July 30, 2010
Dear Mr. FCC:
What do we have to do to get you to stop allowing “adult” content commercials to air on network and basic cable channels during regular day and evening time programming? This has gotten ridiculous. I have 4 school-age children, so I try to DVR all the shows that we will watch, and then play them back so that I can fast-forward through the commercials. But I don’t always have that option. Here’s the scenario:
So, we are sitting in front of the television, all 6 of us, watching a family show, like–say–The Wizard of Oz. We are eating popcorn, giggling and making jokes about the Cowardly Lion, and trying to have a Norman Rockwell moment, when a commercial comes on. [Insert loud record scratch sound byte here.]

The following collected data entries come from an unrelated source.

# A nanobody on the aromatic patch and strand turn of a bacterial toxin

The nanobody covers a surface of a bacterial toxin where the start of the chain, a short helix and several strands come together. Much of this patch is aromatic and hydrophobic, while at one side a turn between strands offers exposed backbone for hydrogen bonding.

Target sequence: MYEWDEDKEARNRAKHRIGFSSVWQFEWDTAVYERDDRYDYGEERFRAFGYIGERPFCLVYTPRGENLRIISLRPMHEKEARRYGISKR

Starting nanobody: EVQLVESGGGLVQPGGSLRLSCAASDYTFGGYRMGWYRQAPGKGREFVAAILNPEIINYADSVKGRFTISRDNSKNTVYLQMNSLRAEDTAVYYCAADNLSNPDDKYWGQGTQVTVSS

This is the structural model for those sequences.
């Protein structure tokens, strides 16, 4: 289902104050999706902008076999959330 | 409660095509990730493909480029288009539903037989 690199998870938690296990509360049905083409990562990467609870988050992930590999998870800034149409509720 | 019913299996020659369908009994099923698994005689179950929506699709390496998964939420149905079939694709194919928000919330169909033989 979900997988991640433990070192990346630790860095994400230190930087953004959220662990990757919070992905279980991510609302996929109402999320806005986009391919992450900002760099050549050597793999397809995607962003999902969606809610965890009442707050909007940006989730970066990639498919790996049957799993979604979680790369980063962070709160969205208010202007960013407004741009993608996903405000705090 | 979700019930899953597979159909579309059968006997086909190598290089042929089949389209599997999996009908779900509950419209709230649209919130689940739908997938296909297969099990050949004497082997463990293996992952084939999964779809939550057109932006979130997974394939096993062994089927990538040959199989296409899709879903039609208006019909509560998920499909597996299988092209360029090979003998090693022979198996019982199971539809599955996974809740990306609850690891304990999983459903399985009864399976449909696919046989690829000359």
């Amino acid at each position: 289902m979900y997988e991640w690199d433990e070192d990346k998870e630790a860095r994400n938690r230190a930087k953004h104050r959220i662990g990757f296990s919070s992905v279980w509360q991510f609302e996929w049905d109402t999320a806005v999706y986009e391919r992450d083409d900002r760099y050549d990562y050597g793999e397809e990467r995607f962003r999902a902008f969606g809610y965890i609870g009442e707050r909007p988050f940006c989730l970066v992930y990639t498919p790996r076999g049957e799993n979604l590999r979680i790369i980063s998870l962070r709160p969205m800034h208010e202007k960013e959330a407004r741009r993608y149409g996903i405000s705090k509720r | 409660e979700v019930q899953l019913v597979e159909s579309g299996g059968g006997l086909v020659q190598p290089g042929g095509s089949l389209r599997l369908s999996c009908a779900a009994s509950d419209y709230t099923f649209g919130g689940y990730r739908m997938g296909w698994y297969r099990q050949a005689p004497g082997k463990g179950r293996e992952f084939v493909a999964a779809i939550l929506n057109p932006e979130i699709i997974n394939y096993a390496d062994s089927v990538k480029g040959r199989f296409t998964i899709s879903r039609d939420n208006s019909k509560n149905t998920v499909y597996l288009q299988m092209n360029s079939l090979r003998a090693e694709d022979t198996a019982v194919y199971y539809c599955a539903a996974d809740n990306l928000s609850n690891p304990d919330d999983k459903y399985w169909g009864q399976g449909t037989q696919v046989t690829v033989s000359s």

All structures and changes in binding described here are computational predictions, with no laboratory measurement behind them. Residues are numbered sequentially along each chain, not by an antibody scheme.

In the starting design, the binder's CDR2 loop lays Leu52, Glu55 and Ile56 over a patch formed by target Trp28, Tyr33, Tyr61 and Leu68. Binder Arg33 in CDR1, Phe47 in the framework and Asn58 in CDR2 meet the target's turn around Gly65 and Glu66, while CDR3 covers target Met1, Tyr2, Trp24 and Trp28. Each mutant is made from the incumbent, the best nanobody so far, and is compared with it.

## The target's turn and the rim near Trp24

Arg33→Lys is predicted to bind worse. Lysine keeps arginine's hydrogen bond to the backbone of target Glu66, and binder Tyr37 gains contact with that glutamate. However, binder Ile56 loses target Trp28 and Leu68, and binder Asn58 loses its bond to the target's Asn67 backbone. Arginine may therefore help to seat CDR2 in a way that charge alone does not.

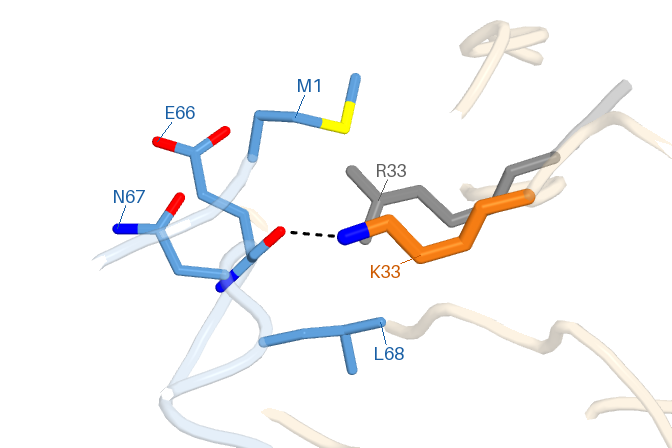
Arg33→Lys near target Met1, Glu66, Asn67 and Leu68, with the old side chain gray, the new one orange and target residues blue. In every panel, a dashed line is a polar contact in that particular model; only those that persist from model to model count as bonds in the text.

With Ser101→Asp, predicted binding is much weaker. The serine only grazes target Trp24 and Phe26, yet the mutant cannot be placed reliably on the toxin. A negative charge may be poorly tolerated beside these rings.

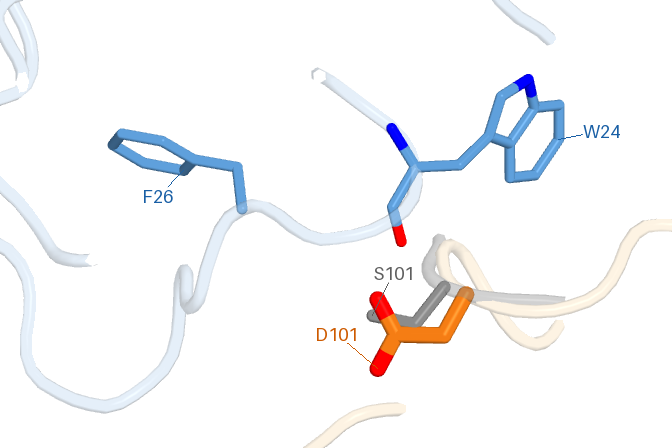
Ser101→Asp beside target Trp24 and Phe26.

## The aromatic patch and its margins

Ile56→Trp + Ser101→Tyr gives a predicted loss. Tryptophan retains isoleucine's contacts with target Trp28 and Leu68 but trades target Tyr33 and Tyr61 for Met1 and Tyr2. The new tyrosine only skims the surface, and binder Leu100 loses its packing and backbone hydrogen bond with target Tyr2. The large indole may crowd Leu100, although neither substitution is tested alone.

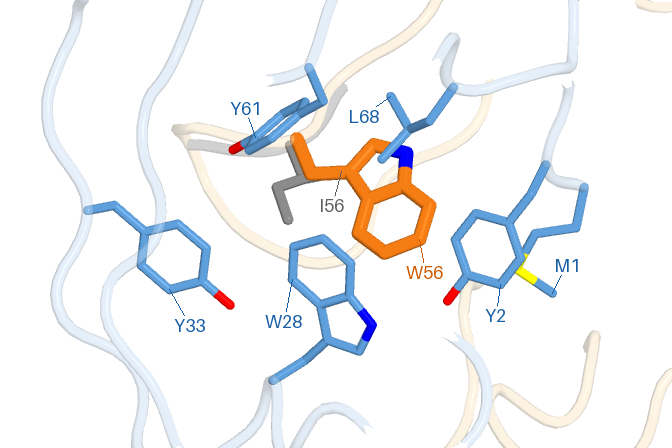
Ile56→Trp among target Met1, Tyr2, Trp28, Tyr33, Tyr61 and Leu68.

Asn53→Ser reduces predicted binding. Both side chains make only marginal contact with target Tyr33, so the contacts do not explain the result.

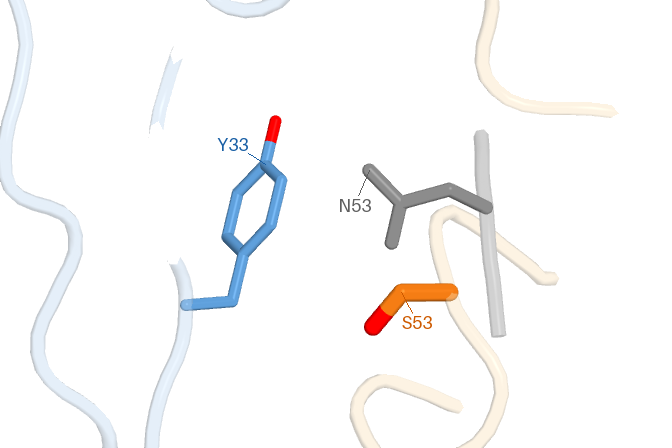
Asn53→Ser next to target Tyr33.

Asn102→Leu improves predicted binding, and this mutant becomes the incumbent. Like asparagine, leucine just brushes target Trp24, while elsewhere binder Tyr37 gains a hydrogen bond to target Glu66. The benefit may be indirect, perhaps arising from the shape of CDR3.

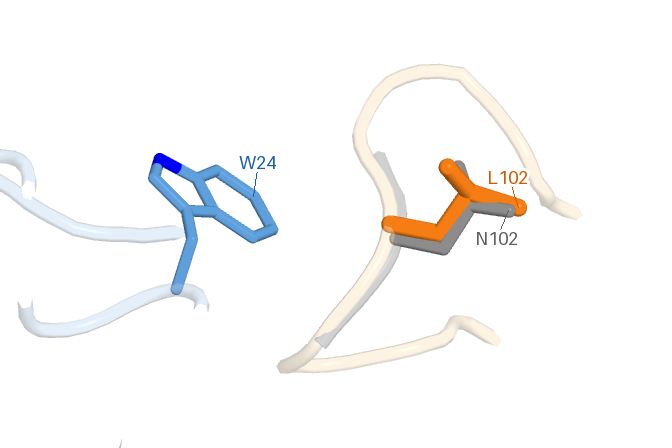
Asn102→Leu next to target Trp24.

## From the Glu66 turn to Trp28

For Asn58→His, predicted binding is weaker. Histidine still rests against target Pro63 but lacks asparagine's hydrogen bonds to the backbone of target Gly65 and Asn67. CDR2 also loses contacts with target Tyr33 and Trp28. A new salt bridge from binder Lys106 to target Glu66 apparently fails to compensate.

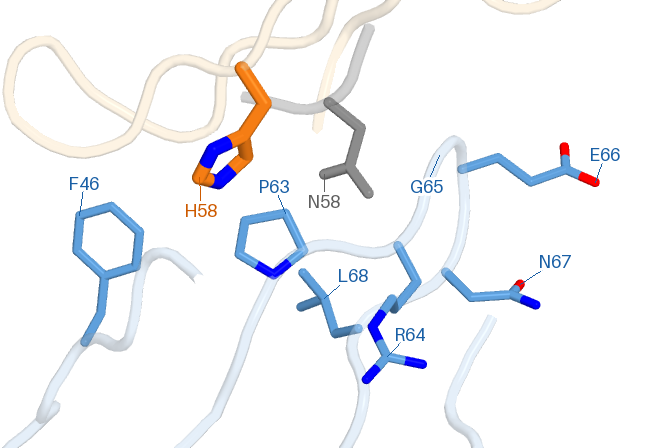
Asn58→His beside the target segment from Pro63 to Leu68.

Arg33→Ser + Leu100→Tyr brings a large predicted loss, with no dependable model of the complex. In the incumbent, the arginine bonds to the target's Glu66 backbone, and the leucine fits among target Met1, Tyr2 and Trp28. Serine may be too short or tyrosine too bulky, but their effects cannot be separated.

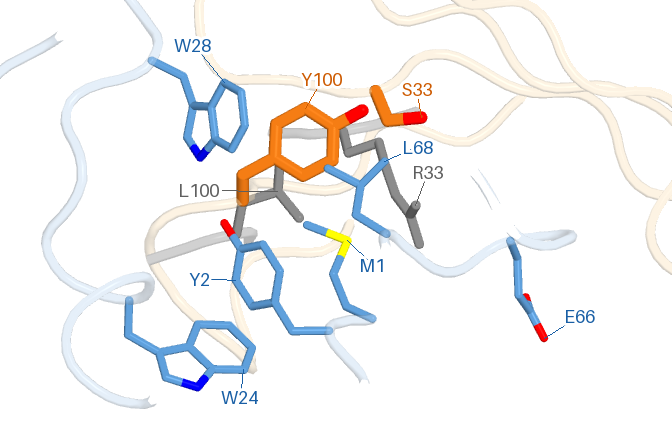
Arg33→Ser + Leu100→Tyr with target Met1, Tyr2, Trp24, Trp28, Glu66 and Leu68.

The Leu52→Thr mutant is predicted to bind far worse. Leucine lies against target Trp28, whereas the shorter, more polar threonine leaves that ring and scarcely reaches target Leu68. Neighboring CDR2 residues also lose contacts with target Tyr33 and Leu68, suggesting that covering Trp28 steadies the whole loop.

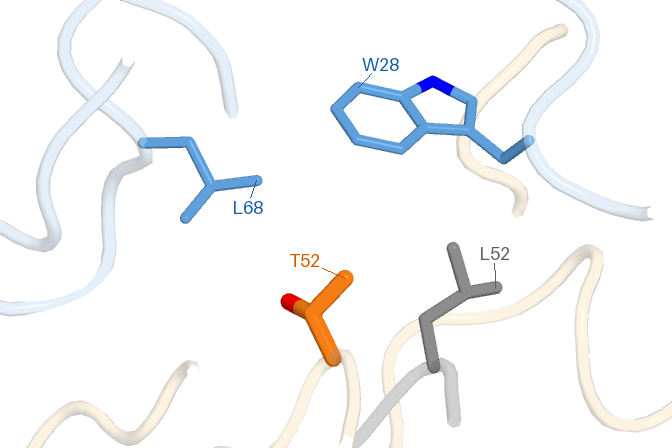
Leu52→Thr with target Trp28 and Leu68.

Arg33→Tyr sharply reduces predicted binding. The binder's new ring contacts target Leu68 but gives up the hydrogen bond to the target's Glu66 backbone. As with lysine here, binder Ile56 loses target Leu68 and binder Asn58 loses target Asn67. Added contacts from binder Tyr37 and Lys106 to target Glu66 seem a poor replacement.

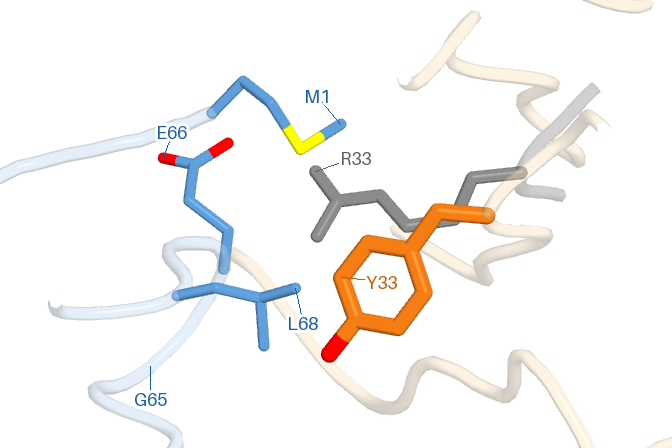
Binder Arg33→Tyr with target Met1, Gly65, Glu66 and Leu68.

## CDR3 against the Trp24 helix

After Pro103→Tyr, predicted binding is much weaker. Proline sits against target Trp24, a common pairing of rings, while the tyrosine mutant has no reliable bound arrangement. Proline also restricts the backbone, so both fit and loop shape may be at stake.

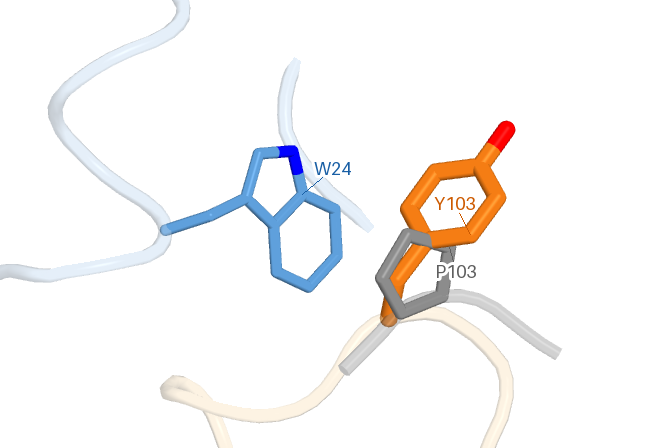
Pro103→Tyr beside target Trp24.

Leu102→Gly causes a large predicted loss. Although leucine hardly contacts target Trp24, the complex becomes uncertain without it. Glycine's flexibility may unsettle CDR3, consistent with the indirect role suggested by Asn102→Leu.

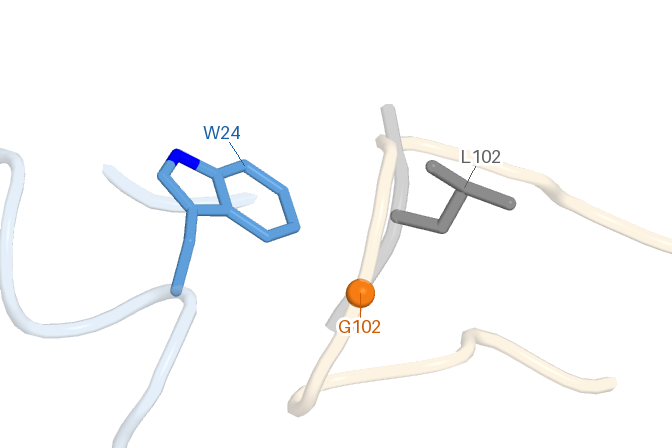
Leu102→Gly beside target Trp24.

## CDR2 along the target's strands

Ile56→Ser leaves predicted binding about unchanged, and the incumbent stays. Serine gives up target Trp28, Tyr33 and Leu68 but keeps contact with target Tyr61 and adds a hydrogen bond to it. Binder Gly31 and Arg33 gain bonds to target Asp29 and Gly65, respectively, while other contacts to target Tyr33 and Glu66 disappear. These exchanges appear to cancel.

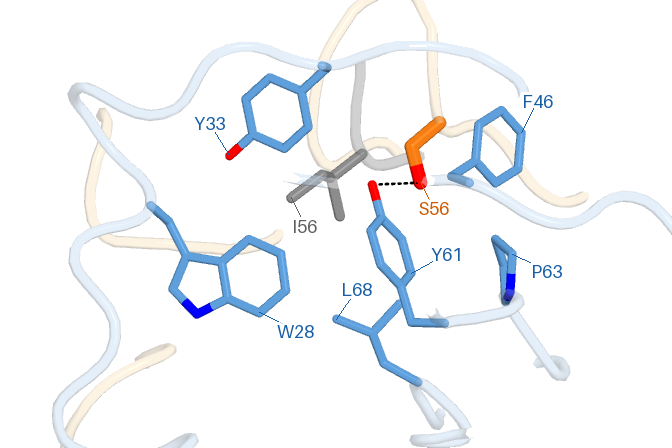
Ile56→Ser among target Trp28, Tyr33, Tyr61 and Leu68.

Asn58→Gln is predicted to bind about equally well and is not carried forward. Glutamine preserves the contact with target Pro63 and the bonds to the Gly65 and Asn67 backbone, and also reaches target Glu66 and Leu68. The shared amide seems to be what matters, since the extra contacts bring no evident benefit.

A middle-aged couple with slightly gray hair is sitting in their kitchen having dinner. The wife strokes the husband’s hand. Suddenly the walls come down around them, they are replaced by a bamboo hut, tiki lamps, and two bathtubs that sit out on the beach. The announcer says that the “moment” has come, and like the husband, you too can be ready for this moment with Cialis. While the couple begins to prepare for this “moment”, the announcer begins to state all the risks and problems associated with this drug, and warns that for an erection lasting longer than 4 hours, you should seek emergency medical treatment. [Ahem: Any attempt at subtle advertising has gone completely out the window at this point. I can’t imagine being a 12 year old girl and seeing this “old” couple rubbing on each other and then hearing that the poor man may have an erection lasting more than four hours and have to go to the ER to get it fixed!] The commercial ends with the couple sitting in their respective bathtubs, naked, holding hands and watching the sunset.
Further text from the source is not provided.